Of course, when audit or Human-In-The-Loop review needs the original content, retrieve it through the safe source reference only. There is no need to pass the entire raw document through the whole AI chain. The raw source should be displayed or reprocessed only in the final review layer, only when needed, and under limited permissions.

Key Benefits

• Dramatically higher security
• Strong fault isolation: problems stay contained
• Fully auditable workflows
• Clear governance enforcement points
• Reduced Human-In-The-Loop fatigue by escalating only exceptions and ambiguous cases
• Shorter context windows, which means fewer hallucinations and distortions
• Much clearer engineering and maintenance
• Reduced prompt complexity
• Lower complexity per individual agent or component

Trade-offs / Caveats

• Some added latency
• More upfront engineering work to define schemas, filters, routing rules, and policy checks
• Higher orchestration complexity across specialized components
• More components to test, monitor, version, and maintain
• Risk of filter sprawl if every edge case becomes a custom filter
• Requires discipline to keep filters reusable, composable, and well-governed
• Possible higher cost in some cases, depending on implementation

This pattern is a natural corollary to what I argued in “More Memory Won’t Fix Your AI Agents” and “The Only Context Rule Your AI Agents Actually Need”. Agentic AI doesn’t need more memory or more context — it needs better structure, patterns, and real software engineering.
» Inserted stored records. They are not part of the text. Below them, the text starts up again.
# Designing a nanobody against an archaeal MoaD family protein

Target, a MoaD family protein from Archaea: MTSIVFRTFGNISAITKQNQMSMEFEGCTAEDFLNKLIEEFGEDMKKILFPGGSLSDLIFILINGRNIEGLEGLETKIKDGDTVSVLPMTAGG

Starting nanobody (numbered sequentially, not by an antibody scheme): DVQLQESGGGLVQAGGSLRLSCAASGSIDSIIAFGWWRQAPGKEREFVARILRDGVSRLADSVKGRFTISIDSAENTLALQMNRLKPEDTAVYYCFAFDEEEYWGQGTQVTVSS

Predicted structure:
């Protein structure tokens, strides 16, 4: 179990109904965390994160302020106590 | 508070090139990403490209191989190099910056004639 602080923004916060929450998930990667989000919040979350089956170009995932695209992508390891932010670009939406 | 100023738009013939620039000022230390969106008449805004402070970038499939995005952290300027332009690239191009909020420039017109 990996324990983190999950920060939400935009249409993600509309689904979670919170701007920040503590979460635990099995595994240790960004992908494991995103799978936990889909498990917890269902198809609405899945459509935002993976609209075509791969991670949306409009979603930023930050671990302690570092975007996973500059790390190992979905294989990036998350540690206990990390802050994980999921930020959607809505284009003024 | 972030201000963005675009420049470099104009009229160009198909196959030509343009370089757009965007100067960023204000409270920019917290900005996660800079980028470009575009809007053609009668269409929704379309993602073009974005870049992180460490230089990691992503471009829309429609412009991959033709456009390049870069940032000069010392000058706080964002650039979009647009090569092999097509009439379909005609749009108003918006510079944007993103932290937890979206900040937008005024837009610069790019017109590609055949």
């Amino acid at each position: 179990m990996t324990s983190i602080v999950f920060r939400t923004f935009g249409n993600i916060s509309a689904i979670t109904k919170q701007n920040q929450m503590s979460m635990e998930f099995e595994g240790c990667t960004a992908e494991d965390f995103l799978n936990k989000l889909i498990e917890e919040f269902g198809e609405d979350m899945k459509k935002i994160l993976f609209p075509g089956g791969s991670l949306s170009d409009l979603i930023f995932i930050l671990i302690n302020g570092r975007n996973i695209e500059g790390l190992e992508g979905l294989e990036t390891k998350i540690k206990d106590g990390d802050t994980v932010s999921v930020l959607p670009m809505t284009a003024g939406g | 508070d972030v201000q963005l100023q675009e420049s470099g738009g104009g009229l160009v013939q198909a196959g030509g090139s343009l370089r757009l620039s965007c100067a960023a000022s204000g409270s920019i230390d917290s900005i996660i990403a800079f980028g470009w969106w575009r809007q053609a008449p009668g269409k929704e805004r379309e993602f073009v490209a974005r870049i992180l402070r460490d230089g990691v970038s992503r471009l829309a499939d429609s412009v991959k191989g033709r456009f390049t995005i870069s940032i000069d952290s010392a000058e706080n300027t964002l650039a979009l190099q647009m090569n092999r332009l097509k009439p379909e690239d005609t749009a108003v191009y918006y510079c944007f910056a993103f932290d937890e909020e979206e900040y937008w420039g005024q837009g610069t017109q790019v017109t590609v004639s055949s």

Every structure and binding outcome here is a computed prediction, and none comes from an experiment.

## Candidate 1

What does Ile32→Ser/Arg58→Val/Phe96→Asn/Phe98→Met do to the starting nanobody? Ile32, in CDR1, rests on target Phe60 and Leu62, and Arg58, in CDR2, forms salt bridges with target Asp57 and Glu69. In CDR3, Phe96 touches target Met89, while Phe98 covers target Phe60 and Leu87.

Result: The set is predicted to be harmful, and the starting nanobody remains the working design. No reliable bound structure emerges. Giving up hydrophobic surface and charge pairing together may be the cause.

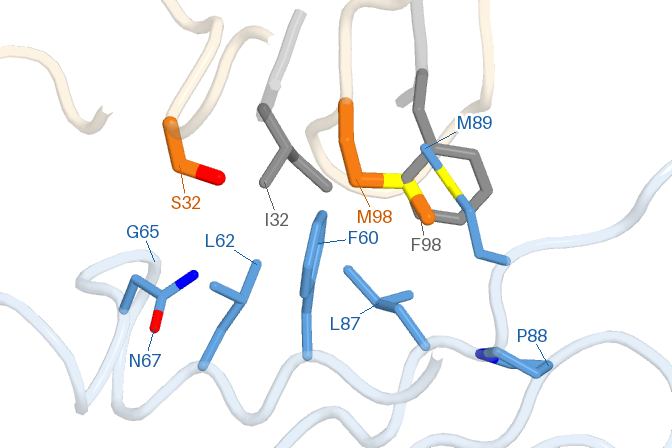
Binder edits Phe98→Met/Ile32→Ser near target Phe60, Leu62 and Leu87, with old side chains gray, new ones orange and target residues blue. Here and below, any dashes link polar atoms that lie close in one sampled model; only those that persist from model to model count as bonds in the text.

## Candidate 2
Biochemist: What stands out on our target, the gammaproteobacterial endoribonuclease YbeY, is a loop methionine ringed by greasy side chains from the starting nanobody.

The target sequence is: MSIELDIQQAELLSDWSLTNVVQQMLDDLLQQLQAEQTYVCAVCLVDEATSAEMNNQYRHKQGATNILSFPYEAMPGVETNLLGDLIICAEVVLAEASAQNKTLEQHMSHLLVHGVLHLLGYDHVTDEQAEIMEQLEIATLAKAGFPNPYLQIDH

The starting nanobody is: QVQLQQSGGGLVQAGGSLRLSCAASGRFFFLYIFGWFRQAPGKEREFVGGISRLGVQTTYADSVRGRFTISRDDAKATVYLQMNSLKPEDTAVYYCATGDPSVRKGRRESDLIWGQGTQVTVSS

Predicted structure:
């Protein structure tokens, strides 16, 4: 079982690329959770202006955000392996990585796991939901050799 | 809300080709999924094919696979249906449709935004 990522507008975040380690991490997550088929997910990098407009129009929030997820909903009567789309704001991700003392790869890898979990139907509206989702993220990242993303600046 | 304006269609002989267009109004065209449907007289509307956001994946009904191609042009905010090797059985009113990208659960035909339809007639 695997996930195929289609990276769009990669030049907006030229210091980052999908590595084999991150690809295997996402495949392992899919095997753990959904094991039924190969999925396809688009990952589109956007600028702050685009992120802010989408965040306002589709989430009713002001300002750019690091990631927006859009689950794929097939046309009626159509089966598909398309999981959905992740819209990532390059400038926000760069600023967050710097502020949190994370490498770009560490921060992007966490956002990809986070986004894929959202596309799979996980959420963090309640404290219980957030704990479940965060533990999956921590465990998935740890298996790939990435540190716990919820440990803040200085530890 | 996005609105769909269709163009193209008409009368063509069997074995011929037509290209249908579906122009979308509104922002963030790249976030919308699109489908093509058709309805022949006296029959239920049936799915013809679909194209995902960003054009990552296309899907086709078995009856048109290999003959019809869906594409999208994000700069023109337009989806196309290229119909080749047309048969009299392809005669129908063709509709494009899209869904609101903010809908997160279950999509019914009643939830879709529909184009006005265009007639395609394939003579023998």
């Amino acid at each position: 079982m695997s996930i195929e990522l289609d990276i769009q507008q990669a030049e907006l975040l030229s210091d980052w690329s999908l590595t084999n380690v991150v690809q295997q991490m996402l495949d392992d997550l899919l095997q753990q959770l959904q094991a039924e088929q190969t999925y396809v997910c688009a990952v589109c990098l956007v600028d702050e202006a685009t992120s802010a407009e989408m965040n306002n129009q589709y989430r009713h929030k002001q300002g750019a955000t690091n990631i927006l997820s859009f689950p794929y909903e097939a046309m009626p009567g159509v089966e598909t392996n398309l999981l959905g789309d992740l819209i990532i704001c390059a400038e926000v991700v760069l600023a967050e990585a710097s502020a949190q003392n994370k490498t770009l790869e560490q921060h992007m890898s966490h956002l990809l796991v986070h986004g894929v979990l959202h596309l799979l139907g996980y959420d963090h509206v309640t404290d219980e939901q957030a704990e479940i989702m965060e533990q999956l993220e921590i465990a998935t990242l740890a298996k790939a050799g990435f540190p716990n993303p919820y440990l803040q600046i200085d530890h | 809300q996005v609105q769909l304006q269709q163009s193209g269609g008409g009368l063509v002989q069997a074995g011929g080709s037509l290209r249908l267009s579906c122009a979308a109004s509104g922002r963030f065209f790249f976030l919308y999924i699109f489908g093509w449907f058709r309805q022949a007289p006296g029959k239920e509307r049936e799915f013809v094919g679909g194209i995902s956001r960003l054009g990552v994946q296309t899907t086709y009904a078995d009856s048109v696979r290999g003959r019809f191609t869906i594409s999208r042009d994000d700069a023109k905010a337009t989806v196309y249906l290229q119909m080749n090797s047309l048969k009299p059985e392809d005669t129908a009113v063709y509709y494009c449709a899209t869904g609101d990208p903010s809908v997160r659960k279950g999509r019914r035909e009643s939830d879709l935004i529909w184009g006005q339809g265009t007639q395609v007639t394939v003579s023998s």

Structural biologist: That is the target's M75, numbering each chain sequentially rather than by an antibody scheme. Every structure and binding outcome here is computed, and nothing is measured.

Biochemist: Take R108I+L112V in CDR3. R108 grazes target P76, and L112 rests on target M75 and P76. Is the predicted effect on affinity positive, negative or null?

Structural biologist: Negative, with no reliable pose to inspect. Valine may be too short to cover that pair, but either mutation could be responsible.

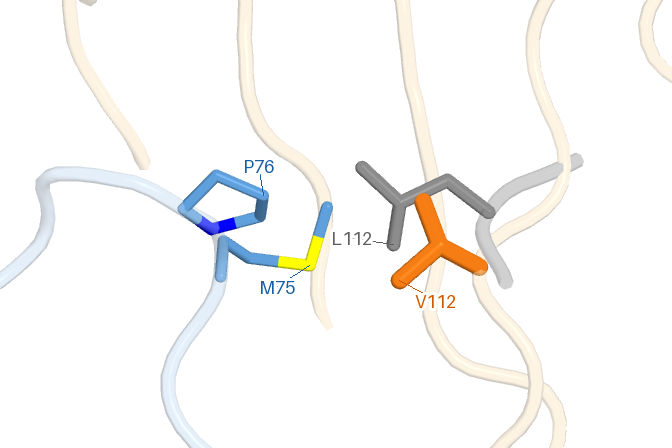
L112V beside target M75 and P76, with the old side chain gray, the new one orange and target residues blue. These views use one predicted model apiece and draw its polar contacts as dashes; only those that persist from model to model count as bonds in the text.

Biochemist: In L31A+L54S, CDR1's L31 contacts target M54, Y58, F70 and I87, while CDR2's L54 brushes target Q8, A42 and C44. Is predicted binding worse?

The AI era is not the post-engineering era.

If anything, agentic AI makes engineering discipline more important, not less.

AI is only the engine. Structure, boundaries, patterns, and engineering discipline are the chassis that keep it safe and reliable.

3 Key Takeaways

1. Build secure agentic AI the old-school way: Filtered Input-Process-Output (Filtered IPO) plus deterministic filters.
2. Never pass raw data between layers — only clean structured data and safe references.
3. Use agents where reasoning is needed, deterministic components where certainty is possible, and filters at every boundary.